Agnieszko niestety podejrzewam, że to nie scenariusz (a w każdym razie nie przede wszystkim), ale trudna rzeczywistość. Oczywiście są różne inne przyczyny nadmiernego tycia, chociażby zdrowotne, ale w przypadku ogromnej otyłości, która pojawia się w dzieciństwie i młodości, ta jest chyba dominująca.
Maniusiu, pracy jak piszesz jest więcej, ale i tak najważniejsze, że nowe dziewczyny są fajne, bo to znaczy, że czas w tej pracy będzie upływał miło i szybciej. Kiepska sprawa z tym piecem, albo raczej znowu z fachowcami. Od razu niestety przypominają się specjaliści od remontów. Miejmy jednak nadzieję, że teraz tak nie będzie. A z wo nie rezygnuj.
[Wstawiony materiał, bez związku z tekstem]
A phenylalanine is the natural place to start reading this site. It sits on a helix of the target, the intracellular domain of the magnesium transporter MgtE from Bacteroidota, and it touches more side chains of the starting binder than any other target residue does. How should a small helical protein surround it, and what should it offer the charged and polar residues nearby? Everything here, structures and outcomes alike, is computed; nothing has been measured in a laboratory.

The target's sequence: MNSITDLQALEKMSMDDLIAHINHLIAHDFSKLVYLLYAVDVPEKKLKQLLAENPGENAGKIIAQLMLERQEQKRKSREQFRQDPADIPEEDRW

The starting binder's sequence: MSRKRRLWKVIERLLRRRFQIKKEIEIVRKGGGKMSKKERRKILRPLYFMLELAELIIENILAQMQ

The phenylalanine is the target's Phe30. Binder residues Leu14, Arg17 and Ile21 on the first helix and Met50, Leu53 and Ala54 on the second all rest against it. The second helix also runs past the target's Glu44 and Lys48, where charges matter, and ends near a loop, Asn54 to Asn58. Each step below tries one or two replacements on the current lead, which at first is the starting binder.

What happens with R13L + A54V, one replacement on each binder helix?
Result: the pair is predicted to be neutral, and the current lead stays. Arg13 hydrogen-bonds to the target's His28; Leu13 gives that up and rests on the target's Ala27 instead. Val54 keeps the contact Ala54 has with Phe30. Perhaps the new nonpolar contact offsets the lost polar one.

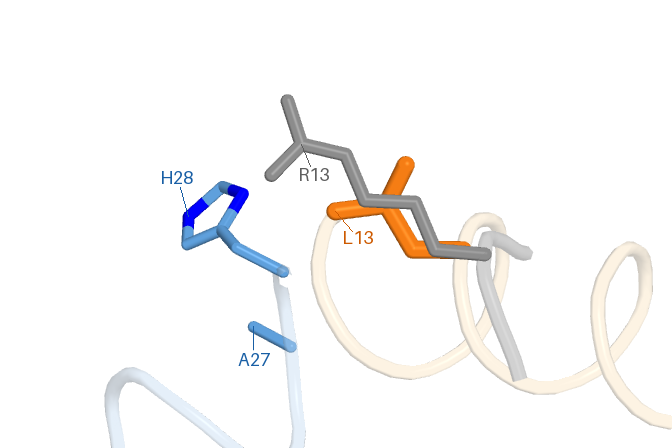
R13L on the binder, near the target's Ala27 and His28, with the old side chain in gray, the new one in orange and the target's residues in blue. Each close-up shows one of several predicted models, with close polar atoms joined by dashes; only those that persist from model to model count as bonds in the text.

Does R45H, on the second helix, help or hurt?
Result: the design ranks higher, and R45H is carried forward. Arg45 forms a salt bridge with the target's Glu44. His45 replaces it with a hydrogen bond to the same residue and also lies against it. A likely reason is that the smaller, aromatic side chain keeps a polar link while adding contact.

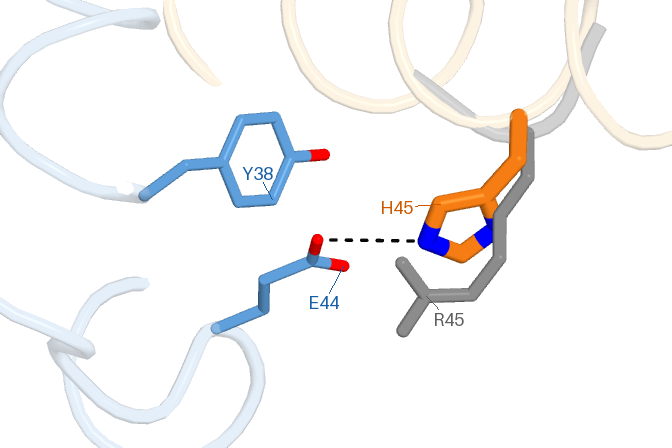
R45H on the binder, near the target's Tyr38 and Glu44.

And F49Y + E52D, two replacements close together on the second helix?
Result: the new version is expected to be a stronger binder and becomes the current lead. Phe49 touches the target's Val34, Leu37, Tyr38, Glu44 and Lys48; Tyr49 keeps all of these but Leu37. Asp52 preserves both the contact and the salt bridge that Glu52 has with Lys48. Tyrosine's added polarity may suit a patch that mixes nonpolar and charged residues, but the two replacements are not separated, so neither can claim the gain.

Też myślę, że nałożyła Ci się jakaś niespodziewana niedyspozycja, stąd taka reakcja organizmu.
Gruszko, ja akurat plan jedzeniowy na najbliższy czas mam, podejrzewam jednak, że za bardzo to raczej na nim nie schudnę ;).
Kasiu, pamiętam tą dietkę i to, że jest skuteczna przy odchudzaniu. Ale tłuszczowa, a to zdecydowanie nie dla mnie. Ale jak masz do niej przekonanie i do tego odpowiednie pyszności z kraju, to pewnie, że działaj :D.
Miłego dnia :)
Maniusiu
może rzeczywiście zebrał ci się taki splot niefortunny,oczywiście jak jest ci lepiej i dajesz radę to próbuj:)
Krysiu
ty na razie jesteś troszkę zawieszona z dietą z wiadomych powodów,ale za tydzień i troszkę to już do jakiegoś klubu jedzenia czegoś a nie jedzenia czegoś innego mus się przyłączyć:)
Ja na tłuszczową już też raczej "za dorosła" jestem i organizm się trochę buntuje.Ale swego czasu bardzo ładnie i całiem przyjemnie na niej chudłam,więc Kasi może posłużyć.
Sabinko
gadasz jeszcze ze sobą?Mnie też to czeka,na razie ciągłe gadanie w bardzo dobrym towarzystwie w różnych składach sprawia,że będę z konieczności szyć większe rozmiary a nie nowe wzory:cry:A kysz,kysz,to nie może się wydarzyć!